Since 1965, Medicare has paid providers more for low-quality care than for high-quality care. For example, in 1995, Utah’s Intermountain Health Care reduced mortality by improving how it treated pneumonia. Medicare rewarded those quality improvements by paying Intermountain less.  

In 1999, Duke University developed a better way to treat congestive heart failure. Medication adherence increased. Hospitalizations fell. Resource use fell by half. Again, Medicare (and private insurers with similar payment rules) responded by reducing payments. Duke eventually had to shutter the program for lack of funds. 

In 2002, Whatcom County, Washington improved glucose management for diabetics and stabilized congestive heart failure patients, saving $3,000 per patient. The county ended up shuttering the program for the same reason Duke did. 

Need more evidence?  

In 2009, Medicare reduced payments to Texas’ Baylor Medical Center after the system cut heart-failure readmissions in half with no increase in mortality. Hospitals can nearly double net revenues if a Medicare patient develops post-operative complications. Medicare pays hospitals nearly $3,000 more per patient when low-quality care leads to more post-acute care and readmissions. Medicare paid a large urban hospital system more when it allowed urinary-tract or bloodstream infections than when it prevented them. 

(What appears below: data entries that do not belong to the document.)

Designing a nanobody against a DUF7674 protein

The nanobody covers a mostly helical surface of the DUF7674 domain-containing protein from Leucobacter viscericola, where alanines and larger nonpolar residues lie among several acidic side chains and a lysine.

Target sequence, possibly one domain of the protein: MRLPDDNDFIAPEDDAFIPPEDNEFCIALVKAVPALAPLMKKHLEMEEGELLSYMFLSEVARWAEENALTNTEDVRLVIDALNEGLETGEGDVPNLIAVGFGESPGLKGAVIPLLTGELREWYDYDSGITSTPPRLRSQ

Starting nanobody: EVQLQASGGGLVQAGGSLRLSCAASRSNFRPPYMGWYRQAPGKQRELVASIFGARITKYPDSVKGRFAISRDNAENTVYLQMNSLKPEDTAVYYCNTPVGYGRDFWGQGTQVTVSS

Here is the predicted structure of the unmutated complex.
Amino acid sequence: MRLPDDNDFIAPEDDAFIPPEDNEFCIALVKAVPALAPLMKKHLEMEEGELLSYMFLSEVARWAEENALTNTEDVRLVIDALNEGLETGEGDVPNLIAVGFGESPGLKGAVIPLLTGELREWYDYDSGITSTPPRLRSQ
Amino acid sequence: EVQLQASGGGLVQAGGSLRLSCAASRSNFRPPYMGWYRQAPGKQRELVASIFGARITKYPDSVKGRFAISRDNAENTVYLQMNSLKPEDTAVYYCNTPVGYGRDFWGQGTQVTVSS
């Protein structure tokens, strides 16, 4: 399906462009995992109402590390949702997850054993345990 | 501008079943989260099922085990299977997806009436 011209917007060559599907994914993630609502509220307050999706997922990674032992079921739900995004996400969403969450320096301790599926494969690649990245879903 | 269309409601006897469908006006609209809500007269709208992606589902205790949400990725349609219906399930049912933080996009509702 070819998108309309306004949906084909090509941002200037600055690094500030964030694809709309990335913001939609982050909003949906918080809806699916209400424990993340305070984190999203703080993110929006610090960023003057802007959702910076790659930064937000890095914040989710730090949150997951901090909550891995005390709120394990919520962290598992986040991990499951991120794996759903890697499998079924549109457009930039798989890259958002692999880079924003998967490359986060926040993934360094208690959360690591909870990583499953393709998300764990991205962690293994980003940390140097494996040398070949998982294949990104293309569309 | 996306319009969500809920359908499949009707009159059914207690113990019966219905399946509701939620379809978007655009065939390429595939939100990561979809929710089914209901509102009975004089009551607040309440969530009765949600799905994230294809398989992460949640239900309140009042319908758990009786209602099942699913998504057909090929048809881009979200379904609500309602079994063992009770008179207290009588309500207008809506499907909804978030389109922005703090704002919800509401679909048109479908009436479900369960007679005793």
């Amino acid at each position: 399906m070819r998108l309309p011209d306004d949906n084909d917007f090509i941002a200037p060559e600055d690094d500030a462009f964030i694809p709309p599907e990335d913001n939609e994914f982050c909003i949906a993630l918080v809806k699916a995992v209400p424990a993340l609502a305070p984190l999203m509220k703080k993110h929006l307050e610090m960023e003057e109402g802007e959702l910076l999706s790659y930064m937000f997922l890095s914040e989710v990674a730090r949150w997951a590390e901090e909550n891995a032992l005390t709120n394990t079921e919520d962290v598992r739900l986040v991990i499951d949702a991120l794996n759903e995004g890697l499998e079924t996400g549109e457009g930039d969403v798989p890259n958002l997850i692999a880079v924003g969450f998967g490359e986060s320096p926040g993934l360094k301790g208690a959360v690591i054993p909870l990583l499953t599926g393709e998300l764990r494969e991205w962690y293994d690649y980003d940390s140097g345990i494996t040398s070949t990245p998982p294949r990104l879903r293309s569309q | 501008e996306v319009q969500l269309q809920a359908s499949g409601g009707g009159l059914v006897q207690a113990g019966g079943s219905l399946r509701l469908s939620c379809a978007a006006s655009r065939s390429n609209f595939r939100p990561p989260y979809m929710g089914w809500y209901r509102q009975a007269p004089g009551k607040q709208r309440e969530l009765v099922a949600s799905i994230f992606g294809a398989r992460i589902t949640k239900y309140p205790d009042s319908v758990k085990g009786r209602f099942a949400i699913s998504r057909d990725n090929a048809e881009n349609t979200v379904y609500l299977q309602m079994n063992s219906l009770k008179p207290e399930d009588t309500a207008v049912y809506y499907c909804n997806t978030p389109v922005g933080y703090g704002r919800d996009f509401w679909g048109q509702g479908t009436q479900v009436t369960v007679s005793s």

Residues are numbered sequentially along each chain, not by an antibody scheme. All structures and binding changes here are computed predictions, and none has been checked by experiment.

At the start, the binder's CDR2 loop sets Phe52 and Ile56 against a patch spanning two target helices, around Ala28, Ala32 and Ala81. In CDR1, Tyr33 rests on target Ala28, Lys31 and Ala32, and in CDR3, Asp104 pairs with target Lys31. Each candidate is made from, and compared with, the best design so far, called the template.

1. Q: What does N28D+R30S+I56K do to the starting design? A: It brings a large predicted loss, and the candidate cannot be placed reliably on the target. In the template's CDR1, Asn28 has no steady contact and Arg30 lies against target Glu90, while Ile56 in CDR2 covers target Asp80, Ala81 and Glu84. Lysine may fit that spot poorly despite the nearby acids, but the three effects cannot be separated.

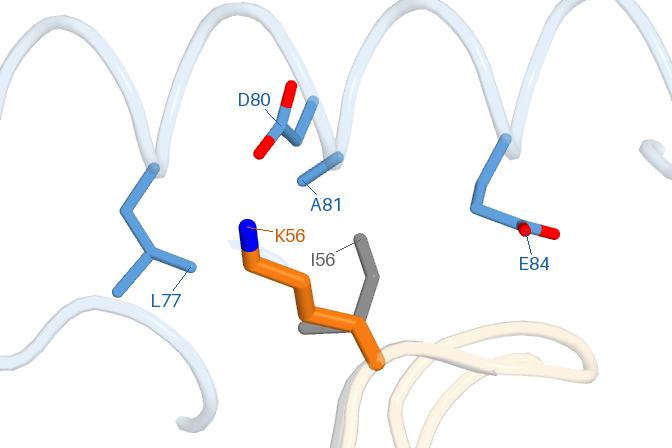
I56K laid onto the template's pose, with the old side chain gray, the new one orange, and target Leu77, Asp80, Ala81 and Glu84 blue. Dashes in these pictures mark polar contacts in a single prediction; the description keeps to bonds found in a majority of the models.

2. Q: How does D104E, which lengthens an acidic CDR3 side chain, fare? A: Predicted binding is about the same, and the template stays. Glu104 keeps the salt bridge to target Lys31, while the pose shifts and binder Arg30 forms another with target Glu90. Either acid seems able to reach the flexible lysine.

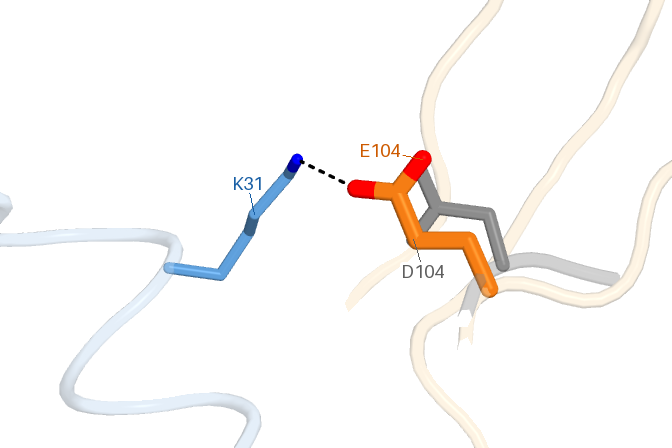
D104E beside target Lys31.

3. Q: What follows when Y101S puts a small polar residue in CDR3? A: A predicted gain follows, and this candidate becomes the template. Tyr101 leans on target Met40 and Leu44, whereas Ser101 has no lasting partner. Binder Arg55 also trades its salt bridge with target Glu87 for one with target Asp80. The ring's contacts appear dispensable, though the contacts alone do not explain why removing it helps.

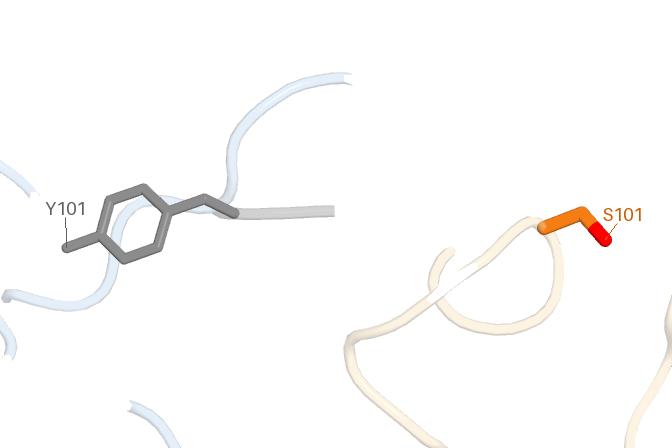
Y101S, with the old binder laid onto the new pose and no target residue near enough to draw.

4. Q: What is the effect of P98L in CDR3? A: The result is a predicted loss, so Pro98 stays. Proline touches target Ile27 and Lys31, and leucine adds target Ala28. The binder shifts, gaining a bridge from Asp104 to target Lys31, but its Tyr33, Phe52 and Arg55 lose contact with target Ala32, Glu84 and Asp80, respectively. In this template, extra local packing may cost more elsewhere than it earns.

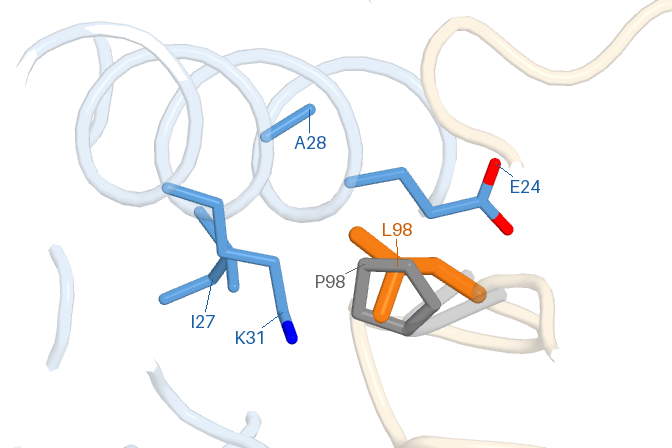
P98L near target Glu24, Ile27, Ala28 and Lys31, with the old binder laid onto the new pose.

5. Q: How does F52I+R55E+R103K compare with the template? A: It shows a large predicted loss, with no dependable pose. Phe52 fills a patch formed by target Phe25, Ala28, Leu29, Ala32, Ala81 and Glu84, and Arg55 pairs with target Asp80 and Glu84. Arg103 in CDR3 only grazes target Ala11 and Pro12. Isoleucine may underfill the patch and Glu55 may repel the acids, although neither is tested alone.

It doesn’t have to be this way.  

In the mid-1990s, Group Health Cooperative of Puget Sound improved diabetes care with an “average cost savings [] of $685-$950 per patient per year.” Group Health’s different payment rules—which markets developed a century before Congress enacted Medicare—allowed it to profit from those quality improvements.

What Sen. Sanders doesn’t get is that medicine is so complex, no single payment system can promote all aspects of health care quality. Locking in any single set of payment rules—as a single-payer system by definition must—will always reward low-quality care and penalize progress.  

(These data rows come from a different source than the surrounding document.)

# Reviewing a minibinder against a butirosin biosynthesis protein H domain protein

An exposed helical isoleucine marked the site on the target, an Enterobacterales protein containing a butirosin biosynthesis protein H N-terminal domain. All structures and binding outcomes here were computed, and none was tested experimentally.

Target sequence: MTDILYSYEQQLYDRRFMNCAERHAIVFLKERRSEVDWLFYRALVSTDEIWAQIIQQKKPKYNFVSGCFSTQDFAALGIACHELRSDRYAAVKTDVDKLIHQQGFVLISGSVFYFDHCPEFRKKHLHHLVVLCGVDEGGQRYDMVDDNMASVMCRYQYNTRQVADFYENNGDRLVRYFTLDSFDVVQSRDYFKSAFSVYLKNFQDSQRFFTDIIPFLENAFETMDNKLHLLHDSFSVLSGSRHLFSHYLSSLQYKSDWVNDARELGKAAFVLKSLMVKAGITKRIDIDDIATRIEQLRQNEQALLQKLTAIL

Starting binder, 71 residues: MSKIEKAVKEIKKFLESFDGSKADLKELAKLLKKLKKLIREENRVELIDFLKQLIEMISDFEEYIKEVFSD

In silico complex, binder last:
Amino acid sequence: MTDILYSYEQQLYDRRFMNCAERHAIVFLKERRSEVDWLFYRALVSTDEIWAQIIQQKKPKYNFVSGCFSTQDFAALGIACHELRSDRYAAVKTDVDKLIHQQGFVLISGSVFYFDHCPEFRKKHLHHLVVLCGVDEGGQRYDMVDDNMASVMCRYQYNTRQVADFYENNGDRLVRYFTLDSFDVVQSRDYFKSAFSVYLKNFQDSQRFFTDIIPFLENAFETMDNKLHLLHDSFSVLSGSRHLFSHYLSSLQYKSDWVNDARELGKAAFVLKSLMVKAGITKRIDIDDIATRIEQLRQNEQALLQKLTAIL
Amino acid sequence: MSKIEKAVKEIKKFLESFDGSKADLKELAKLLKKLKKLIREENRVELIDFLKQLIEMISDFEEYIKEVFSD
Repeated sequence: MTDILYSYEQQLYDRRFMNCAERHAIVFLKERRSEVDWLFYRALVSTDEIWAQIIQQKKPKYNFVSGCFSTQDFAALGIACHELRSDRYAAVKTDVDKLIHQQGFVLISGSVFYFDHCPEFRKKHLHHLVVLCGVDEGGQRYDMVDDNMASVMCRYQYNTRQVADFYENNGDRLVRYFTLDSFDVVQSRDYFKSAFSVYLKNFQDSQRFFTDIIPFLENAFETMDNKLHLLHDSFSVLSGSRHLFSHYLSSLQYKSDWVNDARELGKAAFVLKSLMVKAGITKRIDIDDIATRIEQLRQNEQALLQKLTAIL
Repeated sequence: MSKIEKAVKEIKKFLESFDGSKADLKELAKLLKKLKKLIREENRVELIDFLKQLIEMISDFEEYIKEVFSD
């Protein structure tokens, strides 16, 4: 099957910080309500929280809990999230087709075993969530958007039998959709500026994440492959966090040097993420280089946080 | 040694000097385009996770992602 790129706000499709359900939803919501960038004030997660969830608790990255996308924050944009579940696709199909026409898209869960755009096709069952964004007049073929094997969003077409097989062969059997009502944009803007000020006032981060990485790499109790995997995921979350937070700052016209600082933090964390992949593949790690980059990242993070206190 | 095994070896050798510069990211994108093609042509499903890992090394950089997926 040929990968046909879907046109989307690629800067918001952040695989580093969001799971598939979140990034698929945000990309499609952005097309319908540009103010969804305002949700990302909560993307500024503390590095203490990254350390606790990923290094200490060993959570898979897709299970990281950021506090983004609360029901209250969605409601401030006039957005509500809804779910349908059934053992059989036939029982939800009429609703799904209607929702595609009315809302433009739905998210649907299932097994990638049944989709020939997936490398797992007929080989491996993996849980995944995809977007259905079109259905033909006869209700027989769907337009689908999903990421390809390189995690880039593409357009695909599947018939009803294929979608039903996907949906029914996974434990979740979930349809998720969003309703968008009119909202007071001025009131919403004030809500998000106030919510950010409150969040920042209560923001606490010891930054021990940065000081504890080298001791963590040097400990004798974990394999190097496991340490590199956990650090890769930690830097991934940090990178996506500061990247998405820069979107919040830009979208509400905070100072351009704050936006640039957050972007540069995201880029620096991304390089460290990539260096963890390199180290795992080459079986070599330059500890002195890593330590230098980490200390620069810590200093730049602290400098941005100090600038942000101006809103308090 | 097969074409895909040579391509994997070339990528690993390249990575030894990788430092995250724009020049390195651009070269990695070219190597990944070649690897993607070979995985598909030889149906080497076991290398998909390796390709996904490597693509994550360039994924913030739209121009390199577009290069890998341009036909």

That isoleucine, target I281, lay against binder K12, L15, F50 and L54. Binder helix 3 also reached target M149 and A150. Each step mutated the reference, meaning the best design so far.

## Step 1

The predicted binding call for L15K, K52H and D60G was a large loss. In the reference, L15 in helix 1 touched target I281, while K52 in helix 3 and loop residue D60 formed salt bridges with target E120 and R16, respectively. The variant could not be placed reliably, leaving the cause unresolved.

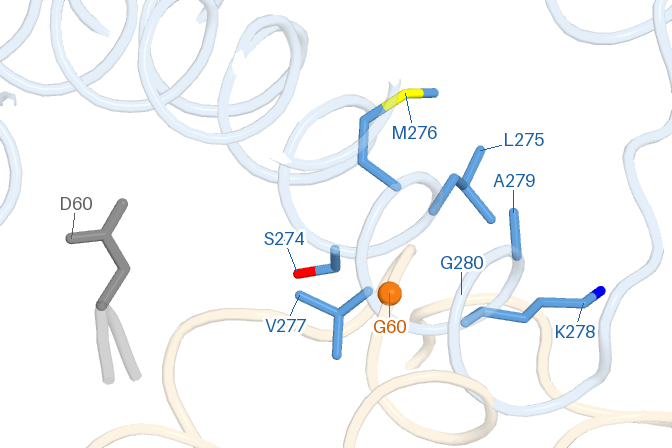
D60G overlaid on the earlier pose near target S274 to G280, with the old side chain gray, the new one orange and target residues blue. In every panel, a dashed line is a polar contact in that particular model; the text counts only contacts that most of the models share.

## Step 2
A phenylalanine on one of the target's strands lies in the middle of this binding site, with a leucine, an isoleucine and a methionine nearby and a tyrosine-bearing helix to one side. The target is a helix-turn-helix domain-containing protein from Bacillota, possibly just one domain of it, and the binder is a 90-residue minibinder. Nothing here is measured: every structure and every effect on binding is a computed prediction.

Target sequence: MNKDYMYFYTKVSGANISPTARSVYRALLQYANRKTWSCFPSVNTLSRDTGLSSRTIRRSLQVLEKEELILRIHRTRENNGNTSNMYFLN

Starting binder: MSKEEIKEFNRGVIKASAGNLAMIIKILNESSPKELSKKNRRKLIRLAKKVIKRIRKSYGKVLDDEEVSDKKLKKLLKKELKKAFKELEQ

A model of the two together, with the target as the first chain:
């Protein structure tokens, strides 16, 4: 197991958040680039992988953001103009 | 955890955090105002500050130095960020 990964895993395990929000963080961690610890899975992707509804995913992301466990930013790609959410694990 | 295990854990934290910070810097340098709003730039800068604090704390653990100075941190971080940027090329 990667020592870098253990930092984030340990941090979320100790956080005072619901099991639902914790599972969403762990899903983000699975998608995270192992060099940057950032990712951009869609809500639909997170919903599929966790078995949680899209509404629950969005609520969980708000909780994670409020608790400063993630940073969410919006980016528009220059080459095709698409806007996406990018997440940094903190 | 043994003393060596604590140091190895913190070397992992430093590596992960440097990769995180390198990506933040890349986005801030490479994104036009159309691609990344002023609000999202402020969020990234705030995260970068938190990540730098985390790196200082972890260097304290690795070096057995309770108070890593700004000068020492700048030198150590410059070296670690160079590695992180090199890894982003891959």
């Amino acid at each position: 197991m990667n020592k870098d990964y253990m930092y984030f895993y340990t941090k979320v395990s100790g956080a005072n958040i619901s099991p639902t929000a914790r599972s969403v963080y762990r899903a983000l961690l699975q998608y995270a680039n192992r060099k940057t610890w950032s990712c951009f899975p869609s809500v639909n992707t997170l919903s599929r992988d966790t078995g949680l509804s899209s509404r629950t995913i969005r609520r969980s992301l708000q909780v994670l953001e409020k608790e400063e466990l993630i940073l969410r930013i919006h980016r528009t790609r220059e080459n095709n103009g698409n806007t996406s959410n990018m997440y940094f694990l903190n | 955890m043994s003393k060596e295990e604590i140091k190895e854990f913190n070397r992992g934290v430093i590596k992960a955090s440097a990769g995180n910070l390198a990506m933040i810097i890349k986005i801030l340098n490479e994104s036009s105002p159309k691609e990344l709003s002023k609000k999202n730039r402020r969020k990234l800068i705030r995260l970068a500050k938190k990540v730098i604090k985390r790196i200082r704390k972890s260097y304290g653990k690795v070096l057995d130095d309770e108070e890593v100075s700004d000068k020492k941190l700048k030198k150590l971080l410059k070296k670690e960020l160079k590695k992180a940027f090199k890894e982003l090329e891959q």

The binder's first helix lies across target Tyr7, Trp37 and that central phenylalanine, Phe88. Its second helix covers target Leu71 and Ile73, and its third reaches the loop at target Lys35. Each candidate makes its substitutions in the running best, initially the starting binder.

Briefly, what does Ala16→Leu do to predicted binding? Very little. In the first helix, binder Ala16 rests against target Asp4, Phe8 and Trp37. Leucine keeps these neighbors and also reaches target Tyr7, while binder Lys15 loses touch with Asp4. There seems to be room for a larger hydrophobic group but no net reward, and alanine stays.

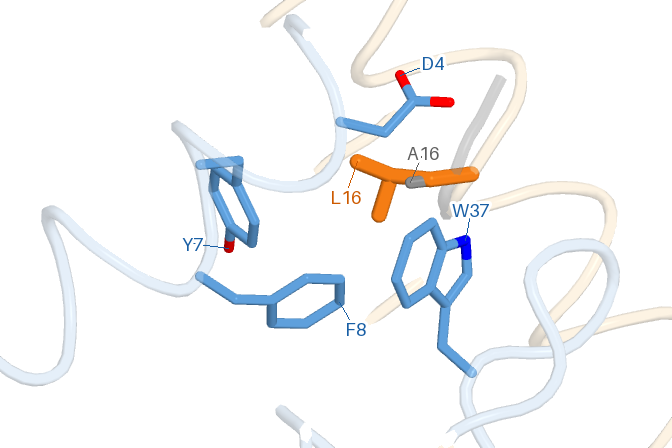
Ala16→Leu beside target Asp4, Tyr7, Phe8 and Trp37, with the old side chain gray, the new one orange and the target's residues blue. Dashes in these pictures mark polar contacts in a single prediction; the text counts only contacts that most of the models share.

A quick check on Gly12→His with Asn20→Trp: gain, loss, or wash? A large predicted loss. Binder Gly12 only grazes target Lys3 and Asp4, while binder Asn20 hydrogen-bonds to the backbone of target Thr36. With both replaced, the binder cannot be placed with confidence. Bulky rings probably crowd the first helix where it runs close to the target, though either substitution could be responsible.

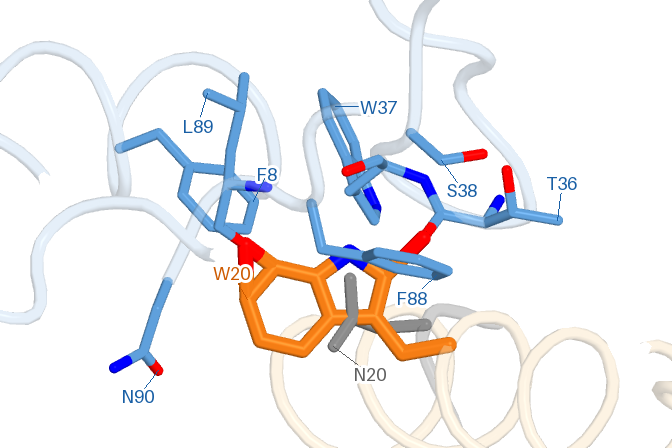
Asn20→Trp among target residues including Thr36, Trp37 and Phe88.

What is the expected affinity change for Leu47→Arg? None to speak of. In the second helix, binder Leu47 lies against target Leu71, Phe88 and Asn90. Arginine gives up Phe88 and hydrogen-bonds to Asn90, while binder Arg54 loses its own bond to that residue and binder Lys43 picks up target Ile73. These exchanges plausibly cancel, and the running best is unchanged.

Competition drives providers to improve all dimensions of quality—even those their own payment rules discourage. Improving care across the board requires letting all varieties of payment rules compete on a level playing field. 

Public-option principles demand exactly that: a level playing field where consumers are the ultimate arbiters of quality and efficiency. Public-option supporters want a new government program to be one of the competitors.

But there’s no need for a new program. Traditional Medicare is a government-run plan that already competes against private insurers. Economist Mark Pauly explains that Medicare “is essentially a risk-adjusted voucher program” that lets enrollees choose between a public option and private Medicare Advantage plans.

That playing field, however, is anything but level. Congress bars certain plans, encourages excessive coverage, and penalizes high-quality coverage. It further violates public-option principles by offering larger subsidies to healthy enrollees if they choose Medicare Advantage, and to sicker enrollees if they choose traditional Medicare.  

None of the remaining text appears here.